The slide I displayed:

My statement:

  1. There’s a lot of magical thinking in the AI field today. It assumes intelligence is latent in the structure of the internet. Metaphors like AGI and superintelligence are magical in nature. AI practice is also very secretive. It relies on demonstrations. This leads to a lack of rigor and political accountability (cf. Gilbert & Lambert in VentureBeat, 2023).
  2. Design in its idealist mode is easily fooled by such magic. For example, in a recent report, the Dutch Court of Audit states that 35% of government AI systems are not known to meet expectations (cf. Raji et al., 2022).

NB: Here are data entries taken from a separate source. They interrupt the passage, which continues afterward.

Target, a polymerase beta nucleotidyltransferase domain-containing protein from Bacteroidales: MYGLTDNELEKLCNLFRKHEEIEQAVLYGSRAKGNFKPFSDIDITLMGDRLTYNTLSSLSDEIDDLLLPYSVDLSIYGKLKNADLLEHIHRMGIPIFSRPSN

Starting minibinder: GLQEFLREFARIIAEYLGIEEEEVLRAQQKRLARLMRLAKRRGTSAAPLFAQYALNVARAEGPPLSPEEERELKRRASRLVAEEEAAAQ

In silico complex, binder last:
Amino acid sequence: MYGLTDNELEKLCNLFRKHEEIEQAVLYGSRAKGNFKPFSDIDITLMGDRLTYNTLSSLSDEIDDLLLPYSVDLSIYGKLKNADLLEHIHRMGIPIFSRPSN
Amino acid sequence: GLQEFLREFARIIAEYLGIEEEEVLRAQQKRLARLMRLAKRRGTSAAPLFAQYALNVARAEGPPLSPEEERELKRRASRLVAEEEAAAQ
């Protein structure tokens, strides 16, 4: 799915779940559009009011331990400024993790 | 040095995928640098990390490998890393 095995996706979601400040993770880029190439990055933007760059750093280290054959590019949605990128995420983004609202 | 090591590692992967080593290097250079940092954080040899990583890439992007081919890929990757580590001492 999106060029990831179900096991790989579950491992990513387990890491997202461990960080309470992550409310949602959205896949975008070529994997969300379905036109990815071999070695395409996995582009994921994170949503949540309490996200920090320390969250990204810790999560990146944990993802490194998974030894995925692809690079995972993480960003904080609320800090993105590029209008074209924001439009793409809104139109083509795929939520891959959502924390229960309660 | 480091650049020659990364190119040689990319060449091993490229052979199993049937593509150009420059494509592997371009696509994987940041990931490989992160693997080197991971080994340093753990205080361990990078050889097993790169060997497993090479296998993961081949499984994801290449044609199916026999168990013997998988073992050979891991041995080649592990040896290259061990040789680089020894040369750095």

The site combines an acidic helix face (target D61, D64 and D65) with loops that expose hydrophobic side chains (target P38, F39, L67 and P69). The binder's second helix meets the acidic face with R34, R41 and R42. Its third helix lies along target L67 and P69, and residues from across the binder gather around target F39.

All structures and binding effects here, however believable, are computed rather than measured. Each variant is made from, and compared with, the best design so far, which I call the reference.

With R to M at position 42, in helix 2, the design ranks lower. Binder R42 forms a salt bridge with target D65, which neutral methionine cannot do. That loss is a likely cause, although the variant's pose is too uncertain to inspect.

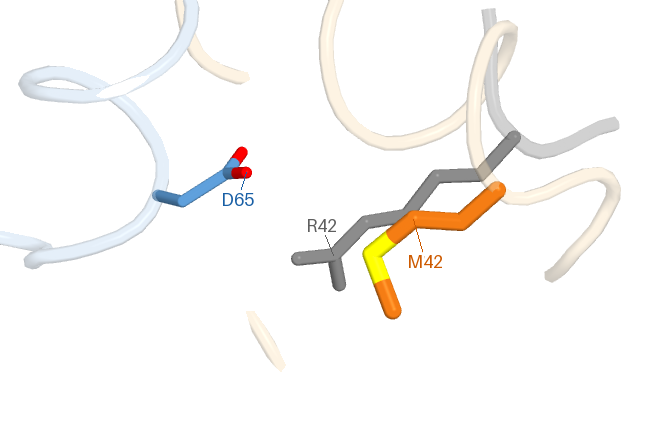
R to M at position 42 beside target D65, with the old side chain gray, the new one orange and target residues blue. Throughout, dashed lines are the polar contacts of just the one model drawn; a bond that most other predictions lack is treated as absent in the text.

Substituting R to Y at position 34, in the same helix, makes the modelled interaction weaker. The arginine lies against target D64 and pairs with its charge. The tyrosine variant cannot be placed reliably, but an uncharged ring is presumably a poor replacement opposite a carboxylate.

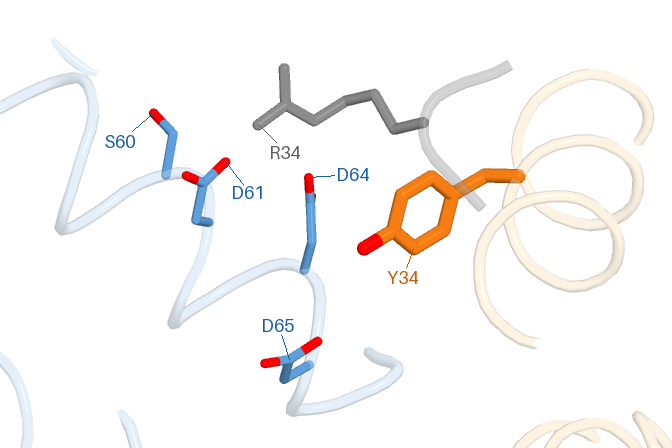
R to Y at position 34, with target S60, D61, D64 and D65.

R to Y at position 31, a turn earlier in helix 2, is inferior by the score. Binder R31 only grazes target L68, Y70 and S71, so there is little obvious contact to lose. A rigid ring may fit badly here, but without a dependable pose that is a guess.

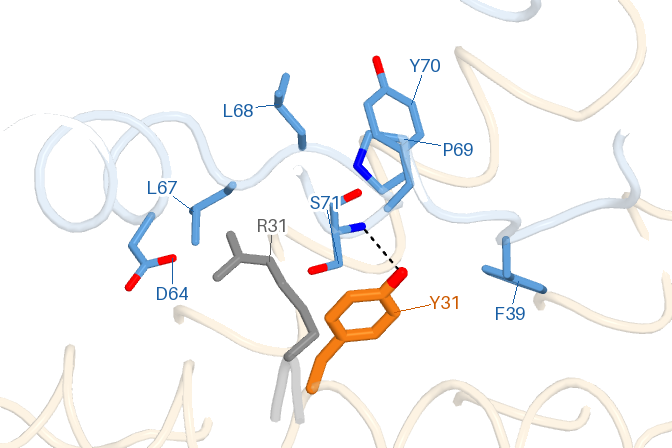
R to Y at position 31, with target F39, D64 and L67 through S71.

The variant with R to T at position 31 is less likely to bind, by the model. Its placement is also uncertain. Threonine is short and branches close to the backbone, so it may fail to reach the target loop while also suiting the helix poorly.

  3. What is needed is design in a realist mode. Realism focuses on who does what to whom in whose interest (cf. Geuss, 2008, 23 in von Busch & Palmås, 2023). Applied to AI the question becomes who gets to do AI to whom? This isn’t to say we should consider AI technologies completely inert. It mediates our being in the world (Verbeek, 2021). But we should also not consider it an independent force that’s just dragging us along.

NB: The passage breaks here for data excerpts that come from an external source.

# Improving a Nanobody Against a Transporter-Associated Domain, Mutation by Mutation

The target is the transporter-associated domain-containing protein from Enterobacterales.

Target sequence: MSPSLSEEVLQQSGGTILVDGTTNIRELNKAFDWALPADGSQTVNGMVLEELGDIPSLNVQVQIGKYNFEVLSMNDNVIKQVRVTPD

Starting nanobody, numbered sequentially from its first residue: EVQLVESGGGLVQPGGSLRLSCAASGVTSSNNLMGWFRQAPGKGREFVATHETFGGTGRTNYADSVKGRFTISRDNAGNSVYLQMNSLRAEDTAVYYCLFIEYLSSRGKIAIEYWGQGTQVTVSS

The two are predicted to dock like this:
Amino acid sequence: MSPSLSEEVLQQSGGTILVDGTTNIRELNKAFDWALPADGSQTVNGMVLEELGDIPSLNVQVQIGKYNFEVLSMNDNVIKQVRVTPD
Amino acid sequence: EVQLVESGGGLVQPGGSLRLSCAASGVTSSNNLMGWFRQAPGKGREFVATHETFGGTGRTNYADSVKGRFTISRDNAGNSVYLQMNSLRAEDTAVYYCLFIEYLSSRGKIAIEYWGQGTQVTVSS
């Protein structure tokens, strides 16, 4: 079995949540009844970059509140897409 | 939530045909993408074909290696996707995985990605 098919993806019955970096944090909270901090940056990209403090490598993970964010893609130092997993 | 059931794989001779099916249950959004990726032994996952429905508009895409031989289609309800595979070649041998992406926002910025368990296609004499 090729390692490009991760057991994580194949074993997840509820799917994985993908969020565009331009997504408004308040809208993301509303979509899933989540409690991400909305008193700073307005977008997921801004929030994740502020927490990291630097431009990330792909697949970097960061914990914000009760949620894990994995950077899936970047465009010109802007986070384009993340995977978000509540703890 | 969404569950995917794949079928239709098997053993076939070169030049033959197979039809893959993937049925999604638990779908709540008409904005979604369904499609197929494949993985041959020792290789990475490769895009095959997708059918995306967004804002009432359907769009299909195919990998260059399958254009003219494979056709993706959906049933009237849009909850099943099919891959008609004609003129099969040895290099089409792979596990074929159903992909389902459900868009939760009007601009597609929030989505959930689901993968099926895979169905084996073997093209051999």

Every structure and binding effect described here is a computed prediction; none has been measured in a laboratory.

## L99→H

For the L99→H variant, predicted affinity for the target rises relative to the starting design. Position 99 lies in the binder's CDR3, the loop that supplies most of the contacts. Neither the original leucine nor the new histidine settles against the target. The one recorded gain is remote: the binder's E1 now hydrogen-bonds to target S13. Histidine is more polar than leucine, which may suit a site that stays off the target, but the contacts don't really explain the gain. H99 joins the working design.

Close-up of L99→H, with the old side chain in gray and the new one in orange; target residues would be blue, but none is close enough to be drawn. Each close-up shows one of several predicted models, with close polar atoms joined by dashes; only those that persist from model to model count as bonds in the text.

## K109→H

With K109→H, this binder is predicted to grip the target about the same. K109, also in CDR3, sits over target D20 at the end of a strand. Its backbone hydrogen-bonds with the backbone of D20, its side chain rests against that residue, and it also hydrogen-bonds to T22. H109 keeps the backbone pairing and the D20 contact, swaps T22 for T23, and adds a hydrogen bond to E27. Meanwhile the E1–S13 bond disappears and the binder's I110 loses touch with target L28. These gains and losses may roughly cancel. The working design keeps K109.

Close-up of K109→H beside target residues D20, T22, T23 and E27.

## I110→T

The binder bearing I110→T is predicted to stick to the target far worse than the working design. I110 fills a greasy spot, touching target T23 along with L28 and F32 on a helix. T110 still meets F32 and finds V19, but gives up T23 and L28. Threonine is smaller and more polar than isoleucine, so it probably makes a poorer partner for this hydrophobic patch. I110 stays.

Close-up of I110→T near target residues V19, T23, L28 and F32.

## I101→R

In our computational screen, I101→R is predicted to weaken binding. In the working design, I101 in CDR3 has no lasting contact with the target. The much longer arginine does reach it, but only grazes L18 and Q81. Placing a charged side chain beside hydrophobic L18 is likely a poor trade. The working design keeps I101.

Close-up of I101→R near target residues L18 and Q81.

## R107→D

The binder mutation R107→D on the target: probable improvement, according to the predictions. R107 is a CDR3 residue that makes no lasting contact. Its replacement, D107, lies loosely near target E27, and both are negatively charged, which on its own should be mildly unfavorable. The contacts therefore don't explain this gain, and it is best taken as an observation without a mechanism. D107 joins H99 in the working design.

  4. The challenge is to steer a path between, on the one hand, wholesale cynical rejection and naive, optimistic, unconditional embrace, on the other hand.

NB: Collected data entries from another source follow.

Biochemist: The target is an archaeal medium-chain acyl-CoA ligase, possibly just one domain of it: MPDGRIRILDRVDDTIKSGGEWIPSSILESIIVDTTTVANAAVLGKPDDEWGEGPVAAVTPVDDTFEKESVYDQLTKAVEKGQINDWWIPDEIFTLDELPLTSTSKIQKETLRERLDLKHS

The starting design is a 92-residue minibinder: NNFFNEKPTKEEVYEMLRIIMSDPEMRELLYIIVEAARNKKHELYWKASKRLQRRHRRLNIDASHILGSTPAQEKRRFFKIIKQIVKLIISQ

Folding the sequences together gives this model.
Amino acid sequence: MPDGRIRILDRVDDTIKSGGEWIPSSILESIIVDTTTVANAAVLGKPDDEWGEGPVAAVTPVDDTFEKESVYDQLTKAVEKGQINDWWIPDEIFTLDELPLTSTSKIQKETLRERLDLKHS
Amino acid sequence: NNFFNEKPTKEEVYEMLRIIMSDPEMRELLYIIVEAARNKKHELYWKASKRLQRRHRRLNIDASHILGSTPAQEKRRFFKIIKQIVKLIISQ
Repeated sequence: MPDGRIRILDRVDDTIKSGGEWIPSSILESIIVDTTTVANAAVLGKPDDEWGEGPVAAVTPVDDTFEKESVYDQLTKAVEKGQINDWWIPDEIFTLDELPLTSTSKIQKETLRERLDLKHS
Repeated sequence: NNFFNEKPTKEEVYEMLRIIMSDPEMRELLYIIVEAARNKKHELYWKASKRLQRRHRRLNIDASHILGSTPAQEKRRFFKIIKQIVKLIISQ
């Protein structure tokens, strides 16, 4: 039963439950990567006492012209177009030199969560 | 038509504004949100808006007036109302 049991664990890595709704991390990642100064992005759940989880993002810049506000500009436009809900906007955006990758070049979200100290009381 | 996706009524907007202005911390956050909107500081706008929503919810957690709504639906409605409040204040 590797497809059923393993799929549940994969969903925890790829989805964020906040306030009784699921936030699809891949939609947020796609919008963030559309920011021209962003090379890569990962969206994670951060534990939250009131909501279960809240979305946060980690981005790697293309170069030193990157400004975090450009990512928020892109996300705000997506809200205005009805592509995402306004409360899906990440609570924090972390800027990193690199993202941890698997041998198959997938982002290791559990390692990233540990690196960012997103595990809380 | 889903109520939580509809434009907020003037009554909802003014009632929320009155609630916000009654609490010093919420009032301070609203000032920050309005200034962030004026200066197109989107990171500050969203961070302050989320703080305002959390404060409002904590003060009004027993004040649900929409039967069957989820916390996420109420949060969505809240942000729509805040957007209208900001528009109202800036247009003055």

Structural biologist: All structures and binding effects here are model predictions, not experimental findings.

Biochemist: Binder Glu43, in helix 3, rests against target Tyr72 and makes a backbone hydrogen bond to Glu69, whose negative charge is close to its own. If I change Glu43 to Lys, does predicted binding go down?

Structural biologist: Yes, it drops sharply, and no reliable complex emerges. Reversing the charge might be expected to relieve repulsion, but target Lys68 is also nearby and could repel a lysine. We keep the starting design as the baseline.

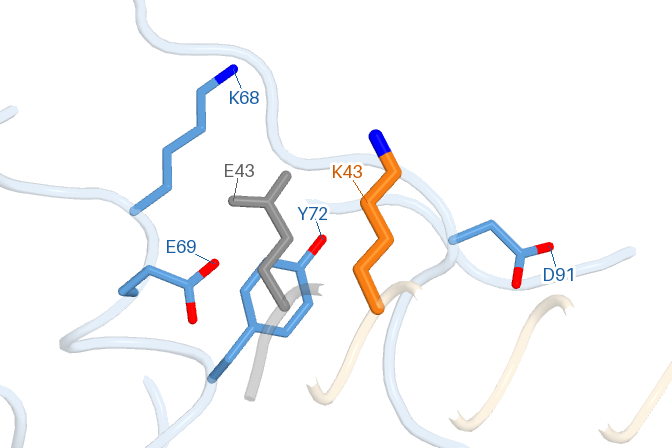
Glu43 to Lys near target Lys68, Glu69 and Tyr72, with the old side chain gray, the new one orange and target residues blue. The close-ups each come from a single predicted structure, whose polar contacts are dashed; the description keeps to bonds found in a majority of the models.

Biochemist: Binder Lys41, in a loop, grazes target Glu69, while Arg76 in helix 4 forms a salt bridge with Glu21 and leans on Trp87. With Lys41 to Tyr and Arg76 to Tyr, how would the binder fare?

  5. In my own work, what that looks like is to use design to make things that allow me to go into situations where people are building and using AI systems. And to use those things as instruments to ask questions related to human autonomy, social control, and collective freedom in the face of AI.
  6. The example shown is an animated short depicting a design fiction scenario involving intelligent camera cars used for policy execution in urban public space. I used this video to talk to civil servants about the challenges facing governments who want to ensure citizens remain in control of the AI systems they deploy (cf. Alfrink et al., 2023).
  7. Why is this realist? Because the work looks at how some groups of people use particular forms of actually existing AI to do things to other people. The work also foregrounds the competing interests that are at stake. And it frames AI as neither fully autonomous nor fully passive, but as a thing that mediates peoples’ perceptions and actions.
  8. There are more examples besides this. But I will stop here. I just want to reiterate that I think we need a realist approach to the design of AI.